At the same time, some on the Left deplored the failure to create genuine new urban centres. The Association of Building Technicians held a conference on ‘Housing the City Dweller’ in January 1957, where discussions centred on the regeneration of existing cities, against the concentration on New Towns. It was in this context that the two journals of the early New Left in Britain, the Universities and Left Review and the New Reasoner (soon to merge into the New Left Review) took up the issue of urban planning. Graeme Shankland opened the town planning debate in ULR with a quotation from D. H. Lawrence: ‘The English are town birds through and through today, as the inevitable result of their complete industrialisation.

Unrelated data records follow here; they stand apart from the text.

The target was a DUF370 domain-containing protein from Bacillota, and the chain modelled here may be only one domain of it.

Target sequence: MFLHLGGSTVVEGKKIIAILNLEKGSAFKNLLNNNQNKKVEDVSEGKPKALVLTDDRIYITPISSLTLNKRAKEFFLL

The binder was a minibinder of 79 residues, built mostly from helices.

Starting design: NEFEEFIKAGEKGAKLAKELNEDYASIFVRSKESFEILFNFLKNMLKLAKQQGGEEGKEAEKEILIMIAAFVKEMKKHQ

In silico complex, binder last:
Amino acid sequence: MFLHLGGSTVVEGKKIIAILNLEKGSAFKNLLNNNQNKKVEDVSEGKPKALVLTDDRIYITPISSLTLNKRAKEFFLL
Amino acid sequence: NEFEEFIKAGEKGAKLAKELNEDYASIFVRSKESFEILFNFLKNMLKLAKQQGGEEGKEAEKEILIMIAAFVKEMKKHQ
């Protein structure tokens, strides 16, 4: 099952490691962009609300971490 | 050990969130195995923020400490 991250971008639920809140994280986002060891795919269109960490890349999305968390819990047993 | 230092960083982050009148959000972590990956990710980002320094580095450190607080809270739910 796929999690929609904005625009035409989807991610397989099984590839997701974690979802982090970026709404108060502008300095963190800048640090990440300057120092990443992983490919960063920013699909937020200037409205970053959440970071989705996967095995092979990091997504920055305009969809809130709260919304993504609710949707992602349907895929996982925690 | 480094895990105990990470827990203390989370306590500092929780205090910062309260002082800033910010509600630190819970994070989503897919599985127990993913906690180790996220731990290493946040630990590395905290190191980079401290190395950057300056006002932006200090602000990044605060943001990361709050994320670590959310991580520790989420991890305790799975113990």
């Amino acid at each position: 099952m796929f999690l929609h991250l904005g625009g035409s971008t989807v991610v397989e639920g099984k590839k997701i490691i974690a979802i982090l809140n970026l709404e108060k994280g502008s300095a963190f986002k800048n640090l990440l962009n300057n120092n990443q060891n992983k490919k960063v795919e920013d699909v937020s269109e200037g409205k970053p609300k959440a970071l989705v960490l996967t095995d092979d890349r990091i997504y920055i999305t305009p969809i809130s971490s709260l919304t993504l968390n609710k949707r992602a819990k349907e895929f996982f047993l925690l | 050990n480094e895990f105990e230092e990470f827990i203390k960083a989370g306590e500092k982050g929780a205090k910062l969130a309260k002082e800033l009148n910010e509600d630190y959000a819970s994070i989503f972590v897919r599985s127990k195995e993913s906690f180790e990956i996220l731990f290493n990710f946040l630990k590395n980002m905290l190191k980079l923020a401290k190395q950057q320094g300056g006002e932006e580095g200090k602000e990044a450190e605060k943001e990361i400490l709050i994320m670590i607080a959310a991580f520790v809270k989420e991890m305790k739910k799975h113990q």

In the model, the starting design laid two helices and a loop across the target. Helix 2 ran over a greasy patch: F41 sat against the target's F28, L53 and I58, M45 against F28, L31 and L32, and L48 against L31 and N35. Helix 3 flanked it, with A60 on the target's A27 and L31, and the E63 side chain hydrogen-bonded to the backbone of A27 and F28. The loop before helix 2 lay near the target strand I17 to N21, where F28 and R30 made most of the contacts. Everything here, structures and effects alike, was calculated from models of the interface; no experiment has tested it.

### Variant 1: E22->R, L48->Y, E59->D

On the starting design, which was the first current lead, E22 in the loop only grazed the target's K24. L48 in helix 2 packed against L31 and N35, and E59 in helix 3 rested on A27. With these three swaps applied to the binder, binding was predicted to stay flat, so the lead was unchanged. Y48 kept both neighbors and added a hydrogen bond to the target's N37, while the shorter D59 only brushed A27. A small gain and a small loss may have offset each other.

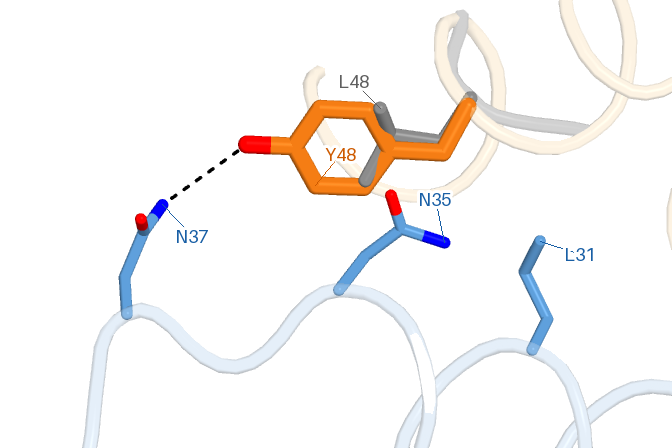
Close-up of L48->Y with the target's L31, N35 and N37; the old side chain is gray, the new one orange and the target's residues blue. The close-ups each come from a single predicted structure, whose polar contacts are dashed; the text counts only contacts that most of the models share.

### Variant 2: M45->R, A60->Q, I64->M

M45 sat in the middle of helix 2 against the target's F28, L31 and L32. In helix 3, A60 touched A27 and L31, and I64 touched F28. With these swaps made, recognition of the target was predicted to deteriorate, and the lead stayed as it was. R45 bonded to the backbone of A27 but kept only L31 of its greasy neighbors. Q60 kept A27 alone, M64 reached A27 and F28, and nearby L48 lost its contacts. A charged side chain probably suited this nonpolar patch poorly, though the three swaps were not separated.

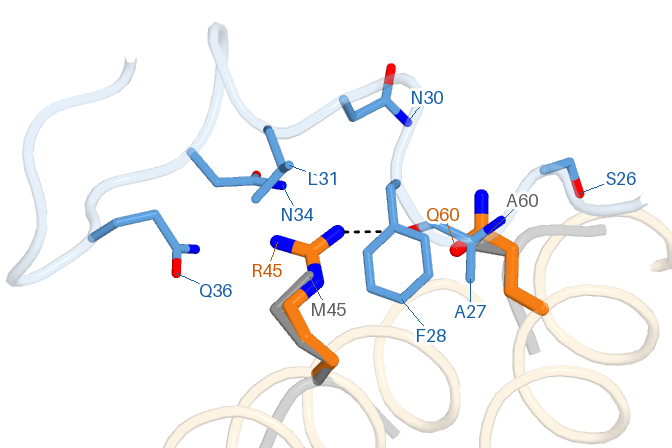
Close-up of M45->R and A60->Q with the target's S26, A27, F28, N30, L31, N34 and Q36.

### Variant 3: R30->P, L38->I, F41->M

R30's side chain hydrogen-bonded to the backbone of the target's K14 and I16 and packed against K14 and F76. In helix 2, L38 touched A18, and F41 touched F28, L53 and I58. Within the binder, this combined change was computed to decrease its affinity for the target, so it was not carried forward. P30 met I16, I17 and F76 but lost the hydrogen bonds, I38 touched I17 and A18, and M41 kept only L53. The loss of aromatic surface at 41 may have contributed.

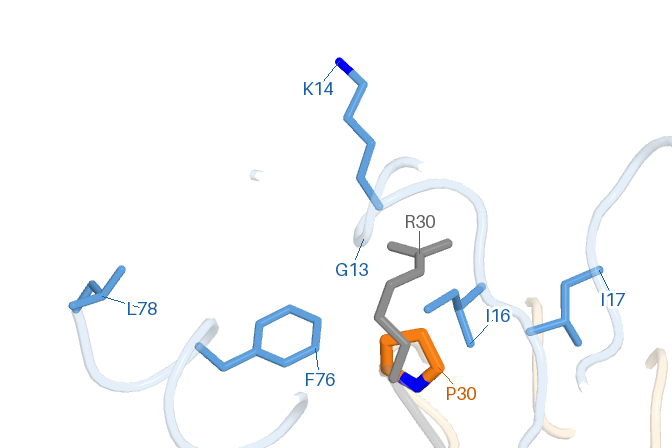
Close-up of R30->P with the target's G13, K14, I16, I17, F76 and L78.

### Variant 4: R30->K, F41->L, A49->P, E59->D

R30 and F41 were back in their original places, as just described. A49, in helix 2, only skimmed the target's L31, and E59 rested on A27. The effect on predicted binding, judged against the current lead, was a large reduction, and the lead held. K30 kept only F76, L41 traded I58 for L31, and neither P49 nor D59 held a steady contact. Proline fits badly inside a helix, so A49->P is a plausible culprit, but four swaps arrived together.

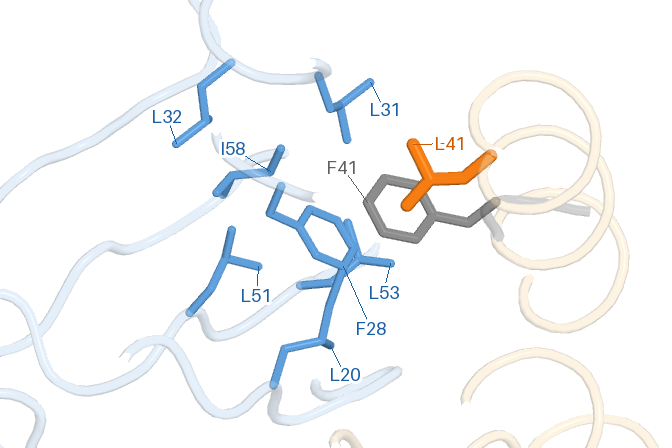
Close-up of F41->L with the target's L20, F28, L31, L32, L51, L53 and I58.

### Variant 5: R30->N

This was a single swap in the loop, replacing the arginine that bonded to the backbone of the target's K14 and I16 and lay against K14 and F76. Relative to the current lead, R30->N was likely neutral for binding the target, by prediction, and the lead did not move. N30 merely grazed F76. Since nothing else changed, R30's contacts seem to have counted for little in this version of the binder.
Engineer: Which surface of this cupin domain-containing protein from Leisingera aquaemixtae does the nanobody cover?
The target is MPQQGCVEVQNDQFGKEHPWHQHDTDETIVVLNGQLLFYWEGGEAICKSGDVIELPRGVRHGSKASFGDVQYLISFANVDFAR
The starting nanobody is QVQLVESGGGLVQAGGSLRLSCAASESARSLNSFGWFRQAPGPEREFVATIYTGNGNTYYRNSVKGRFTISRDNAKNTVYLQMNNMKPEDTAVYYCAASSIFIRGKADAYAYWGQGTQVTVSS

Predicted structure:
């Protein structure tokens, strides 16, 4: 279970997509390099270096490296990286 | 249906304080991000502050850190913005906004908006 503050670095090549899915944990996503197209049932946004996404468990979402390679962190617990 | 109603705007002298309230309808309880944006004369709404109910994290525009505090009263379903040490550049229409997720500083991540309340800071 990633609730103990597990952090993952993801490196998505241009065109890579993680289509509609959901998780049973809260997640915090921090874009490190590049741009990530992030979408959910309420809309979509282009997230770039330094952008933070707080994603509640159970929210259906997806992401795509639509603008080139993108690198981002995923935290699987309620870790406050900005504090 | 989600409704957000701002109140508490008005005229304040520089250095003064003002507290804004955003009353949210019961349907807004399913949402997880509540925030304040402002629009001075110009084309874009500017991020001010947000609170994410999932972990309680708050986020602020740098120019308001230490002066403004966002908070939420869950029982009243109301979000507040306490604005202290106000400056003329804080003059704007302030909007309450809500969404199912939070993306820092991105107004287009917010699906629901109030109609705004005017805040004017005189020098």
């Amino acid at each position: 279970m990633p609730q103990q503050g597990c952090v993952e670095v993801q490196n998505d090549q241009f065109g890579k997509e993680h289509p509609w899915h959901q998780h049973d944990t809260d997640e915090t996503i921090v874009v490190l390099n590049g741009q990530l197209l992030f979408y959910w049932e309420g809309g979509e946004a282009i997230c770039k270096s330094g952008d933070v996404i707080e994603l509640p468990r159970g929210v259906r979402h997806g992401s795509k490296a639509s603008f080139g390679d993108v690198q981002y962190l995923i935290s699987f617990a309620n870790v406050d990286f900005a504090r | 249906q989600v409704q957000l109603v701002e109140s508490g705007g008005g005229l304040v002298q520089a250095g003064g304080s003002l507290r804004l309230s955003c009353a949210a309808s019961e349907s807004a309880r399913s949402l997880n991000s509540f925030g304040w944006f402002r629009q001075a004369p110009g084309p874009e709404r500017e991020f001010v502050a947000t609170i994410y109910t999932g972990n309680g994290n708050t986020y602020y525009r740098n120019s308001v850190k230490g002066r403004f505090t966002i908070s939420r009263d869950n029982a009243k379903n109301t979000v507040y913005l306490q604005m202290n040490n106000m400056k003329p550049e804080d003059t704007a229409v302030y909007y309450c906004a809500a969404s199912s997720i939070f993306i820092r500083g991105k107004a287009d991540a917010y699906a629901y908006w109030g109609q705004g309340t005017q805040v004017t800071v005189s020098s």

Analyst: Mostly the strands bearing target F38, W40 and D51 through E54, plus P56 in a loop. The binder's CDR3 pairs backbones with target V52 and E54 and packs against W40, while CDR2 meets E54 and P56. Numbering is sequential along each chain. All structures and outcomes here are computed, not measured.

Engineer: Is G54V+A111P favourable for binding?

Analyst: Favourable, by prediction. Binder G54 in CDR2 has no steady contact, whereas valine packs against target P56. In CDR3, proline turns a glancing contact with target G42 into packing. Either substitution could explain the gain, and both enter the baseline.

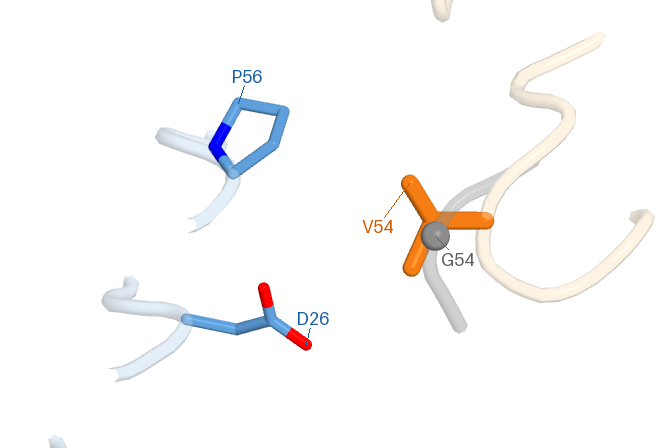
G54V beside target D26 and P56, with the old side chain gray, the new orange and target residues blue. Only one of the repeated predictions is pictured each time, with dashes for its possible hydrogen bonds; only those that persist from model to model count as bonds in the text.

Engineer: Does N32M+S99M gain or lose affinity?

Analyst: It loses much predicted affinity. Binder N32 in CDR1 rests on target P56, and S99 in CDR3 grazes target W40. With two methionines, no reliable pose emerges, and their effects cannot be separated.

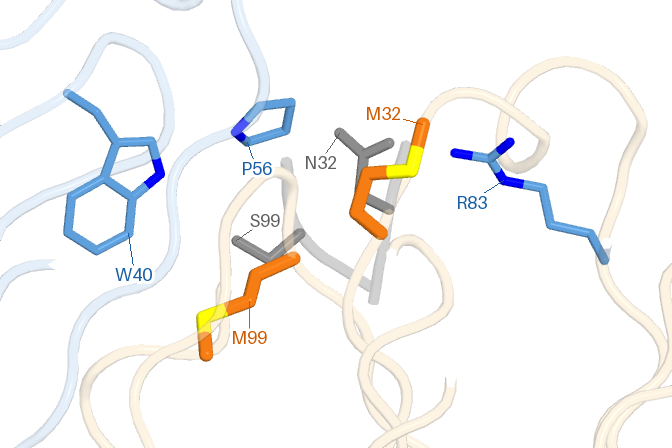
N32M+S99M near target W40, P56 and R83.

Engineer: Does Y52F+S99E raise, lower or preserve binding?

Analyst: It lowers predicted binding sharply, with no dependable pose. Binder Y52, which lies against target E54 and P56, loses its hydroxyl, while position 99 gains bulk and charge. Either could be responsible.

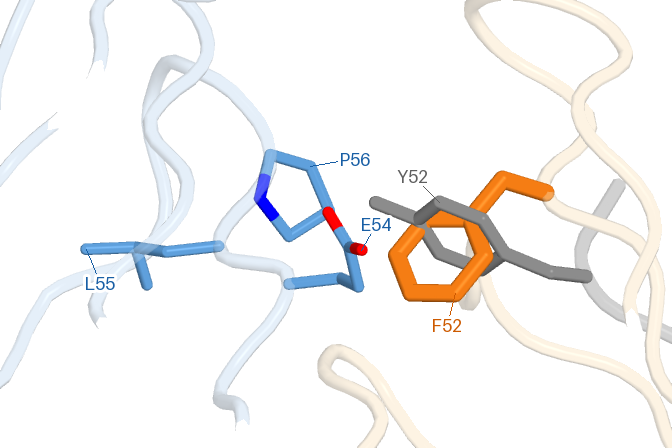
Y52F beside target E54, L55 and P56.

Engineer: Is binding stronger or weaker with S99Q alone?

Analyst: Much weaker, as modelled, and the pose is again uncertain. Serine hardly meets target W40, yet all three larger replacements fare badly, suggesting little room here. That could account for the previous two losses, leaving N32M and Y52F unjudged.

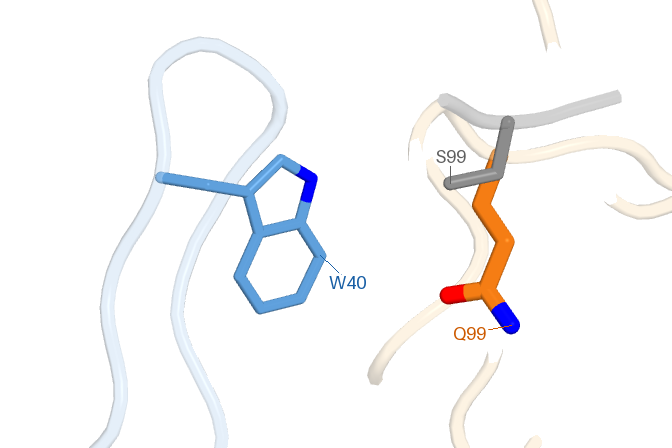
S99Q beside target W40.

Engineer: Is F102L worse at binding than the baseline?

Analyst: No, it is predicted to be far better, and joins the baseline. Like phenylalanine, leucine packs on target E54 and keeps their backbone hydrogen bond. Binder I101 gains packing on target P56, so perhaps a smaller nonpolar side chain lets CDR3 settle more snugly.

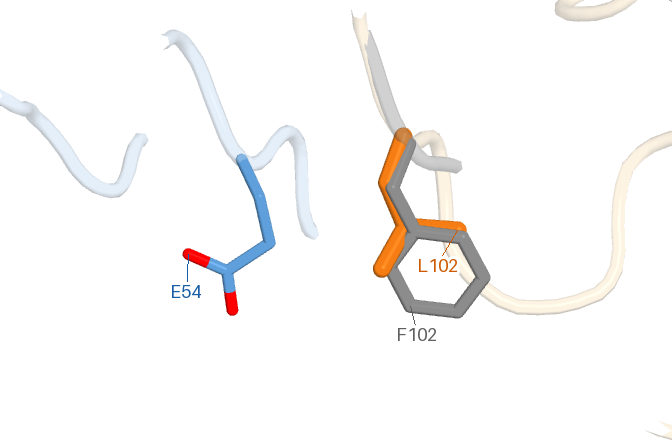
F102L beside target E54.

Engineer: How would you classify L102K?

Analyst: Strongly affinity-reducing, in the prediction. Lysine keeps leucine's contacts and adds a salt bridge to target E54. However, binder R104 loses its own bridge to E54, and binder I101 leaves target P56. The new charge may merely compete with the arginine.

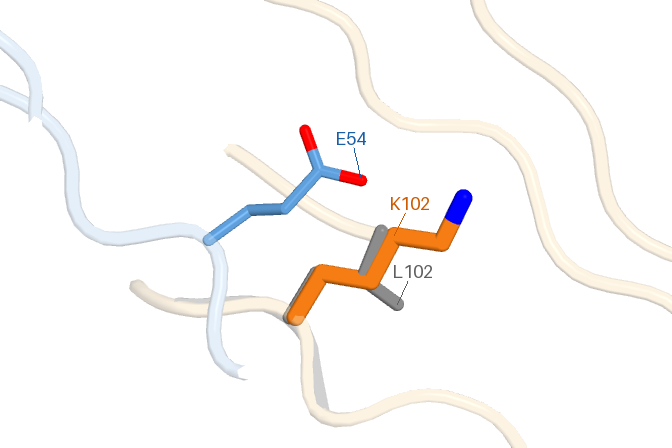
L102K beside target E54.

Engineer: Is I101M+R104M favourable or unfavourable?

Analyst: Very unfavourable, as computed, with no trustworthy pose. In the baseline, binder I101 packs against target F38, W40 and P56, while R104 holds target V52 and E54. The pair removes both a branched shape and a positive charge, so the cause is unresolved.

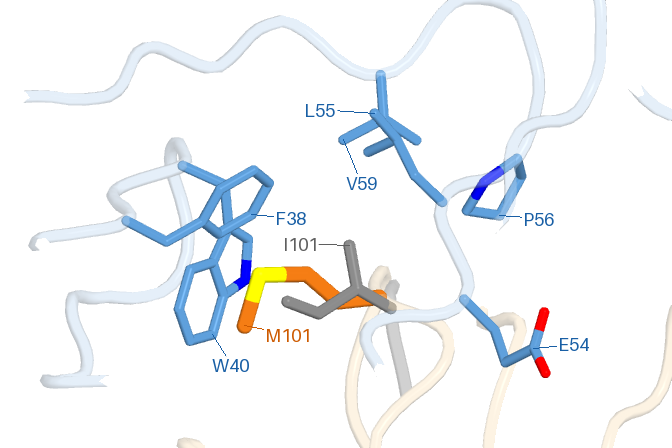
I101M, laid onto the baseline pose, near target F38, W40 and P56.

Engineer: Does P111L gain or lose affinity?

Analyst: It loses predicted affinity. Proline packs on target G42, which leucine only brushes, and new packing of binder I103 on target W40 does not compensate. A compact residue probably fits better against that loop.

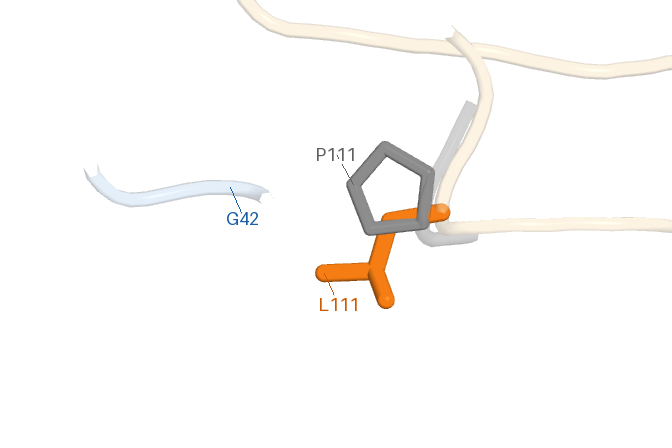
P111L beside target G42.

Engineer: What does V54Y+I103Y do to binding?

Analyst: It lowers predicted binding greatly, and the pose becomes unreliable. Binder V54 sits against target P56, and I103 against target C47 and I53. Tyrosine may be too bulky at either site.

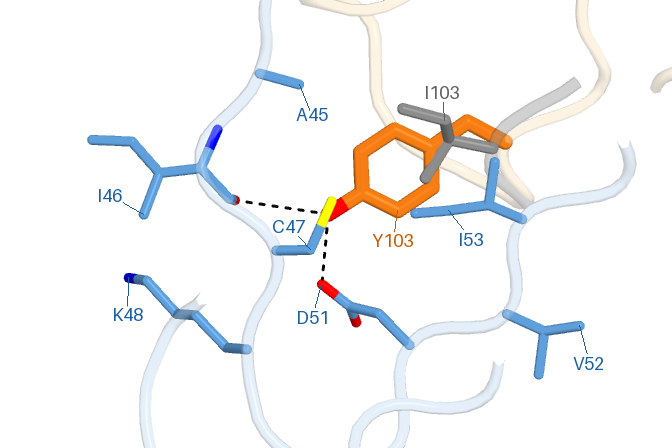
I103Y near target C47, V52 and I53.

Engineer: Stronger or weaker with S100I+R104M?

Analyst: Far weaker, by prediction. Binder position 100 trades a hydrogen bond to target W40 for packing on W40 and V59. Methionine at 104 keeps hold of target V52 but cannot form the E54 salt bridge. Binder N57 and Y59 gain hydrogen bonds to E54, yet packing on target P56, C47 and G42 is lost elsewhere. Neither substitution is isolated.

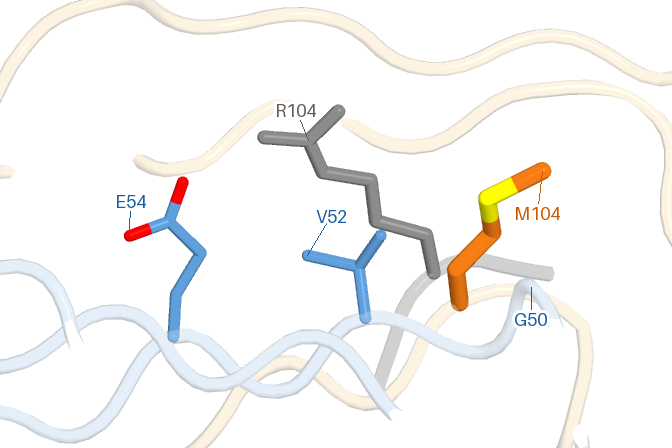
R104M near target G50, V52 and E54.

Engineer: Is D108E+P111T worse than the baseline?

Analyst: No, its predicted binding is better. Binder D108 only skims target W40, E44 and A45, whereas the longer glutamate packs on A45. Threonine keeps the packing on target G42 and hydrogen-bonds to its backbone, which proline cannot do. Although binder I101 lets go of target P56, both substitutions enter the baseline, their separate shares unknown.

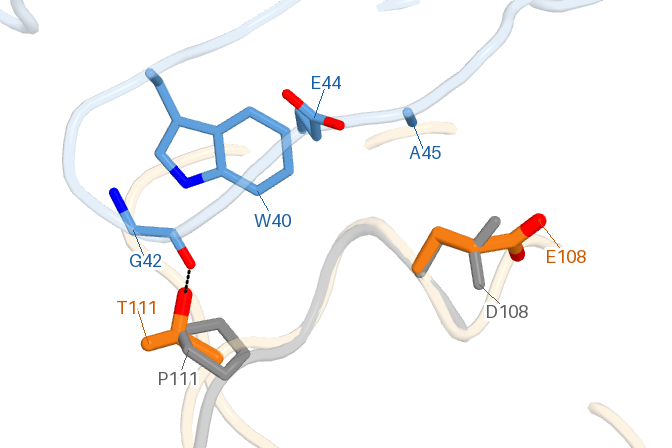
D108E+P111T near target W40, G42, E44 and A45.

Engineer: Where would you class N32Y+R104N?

Yet they don’t know how to build a city, how to think of one, or how to live in one.’ (‘The Crisis in Town Planning’, ULR 1, Spring 1957. All back issues of the ULR and New Reasoner are freely available online at Lawrence, in the 1920s, had attacked vigorously the narrow-mindedness of ‘the Englishman’s home is his castle’ and deplored the lack of a true civic spirit in Britain (‘Nottingham and the Mining Country,’ written 1929, in D. H. Lawrence, Selected Essays, Penguin, 1950). This strand was continued by those who criticised much of the new housing for being insufficiently urban and likely to lead to ‘subtopia’. The ‘Anti-Ugly’ strand of criticism also found its place in ULR, with a set of photographs of new developments with comments attacking, for instance, the ‘these castles for Englishmen at Bletchinton [which] float eloquently in their turgid sea of black asphalt.’ (‘The Crisis in Town Planning’, ULR 2, Summer 1957).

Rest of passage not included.